I don’t agree with Dave at all, but at least he’s to be able to construct an argument.
Christ man, go clean yourself up and examine your life, you’re kind of a spectacle. If you really wonder why I hang out here, it’s because you remind me of everything I hate in the elderly.
Seriously.
February 16th, 2010 at 10:16 pm
This blog is descending into utter nonsense.
Keep it to housing. Seriously.
I found today’s announcement interesting with the 80% LTV ratio for non-owner occupied mortages being the most significant in my mind.

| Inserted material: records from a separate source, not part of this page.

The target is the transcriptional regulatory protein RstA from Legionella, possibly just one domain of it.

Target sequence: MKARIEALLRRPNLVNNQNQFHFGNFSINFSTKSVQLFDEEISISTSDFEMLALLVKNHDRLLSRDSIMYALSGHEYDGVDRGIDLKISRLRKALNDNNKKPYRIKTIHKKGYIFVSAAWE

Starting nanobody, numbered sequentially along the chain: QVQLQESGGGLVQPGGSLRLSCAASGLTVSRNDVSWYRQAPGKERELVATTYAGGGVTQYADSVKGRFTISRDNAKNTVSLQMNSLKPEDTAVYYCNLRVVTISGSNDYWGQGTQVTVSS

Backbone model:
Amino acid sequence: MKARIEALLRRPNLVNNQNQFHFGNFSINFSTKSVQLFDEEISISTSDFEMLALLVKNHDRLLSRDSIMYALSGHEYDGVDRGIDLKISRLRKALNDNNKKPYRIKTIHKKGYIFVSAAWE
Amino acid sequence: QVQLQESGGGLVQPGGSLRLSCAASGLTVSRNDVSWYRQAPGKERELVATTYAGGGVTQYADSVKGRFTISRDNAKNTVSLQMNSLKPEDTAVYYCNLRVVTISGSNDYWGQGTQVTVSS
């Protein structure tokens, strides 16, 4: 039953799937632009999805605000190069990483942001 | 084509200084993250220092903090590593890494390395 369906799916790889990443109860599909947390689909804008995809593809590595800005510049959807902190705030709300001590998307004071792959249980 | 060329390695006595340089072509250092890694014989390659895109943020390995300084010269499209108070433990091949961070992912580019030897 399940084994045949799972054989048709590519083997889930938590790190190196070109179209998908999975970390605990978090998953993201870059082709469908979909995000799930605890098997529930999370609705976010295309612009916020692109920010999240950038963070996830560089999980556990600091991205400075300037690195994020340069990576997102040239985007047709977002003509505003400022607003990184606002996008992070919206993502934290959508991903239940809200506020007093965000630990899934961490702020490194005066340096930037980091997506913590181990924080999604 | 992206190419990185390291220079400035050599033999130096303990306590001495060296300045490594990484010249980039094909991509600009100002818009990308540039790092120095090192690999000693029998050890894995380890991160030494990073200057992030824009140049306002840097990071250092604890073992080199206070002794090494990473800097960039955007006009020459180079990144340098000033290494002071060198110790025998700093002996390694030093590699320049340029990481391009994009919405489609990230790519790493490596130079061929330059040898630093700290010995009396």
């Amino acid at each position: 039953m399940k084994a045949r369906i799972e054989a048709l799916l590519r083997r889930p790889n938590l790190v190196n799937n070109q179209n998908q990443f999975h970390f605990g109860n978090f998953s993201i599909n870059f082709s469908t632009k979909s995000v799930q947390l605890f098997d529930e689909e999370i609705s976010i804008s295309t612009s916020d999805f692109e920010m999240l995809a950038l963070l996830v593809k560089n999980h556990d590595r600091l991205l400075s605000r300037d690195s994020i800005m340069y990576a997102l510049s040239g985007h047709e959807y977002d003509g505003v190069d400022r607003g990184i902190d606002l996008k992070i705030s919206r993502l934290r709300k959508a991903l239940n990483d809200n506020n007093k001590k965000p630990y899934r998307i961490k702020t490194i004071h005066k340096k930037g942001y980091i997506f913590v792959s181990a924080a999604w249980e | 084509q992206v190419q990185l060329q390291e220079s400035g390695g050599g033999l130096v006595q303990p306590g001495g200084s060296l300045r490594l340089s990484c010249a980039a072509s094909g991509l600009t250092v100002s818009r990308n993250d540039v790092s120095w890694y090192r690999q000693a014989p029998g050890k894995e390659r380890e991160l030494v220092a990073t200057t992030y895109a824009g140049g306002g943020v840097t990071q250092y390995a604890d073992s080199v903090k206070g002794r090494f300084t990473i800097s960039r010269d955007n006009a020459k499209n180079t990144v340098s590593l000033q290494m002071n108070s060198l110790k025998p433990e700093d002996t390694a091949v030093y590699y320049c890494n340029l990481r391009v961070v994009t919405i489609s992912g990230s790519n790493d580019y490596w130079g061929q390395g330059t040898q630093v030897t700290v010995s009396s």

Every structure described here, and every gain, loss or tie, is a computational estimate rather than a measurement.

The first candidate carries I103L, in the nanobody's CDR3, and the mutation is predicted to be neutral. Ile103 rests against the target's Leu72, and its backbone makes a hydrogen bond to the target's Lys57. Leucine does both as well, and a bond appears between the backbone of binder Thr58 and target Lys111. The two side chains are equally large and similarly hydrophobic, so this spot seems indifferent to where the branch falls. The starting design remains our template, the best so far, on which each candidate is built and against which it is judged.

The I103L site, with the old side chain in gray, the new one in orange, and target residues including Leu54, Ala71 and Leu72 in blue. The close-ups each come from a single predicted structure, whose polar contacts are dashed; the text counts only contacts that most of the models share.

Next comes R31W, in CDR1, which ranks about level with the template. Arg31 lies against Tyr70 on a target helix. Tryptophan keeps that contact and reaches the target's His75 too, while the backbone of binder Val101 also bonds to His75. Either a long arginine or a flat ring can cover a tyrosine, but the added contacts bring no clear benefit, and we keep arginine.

What I’m wondering is how they determine owner vs non-owner occupied? I’ve met a lot of amateur landlords who don’t even claim their rental income for tax purposes.
But if this works it should put a dent in the downtown 600-700sq.ft condo market. If people have to put $100,000 down for what it is essentially a cash-flow negative investment it will certainly spook a few amateurs away.
February 16th, 2010 at 10:14 pm
The Brits will do anything to sell a newspaper. Absolute rags even the Guardian. The Brits can’t win at anything even there national sport Cricket. Ha ha what a name.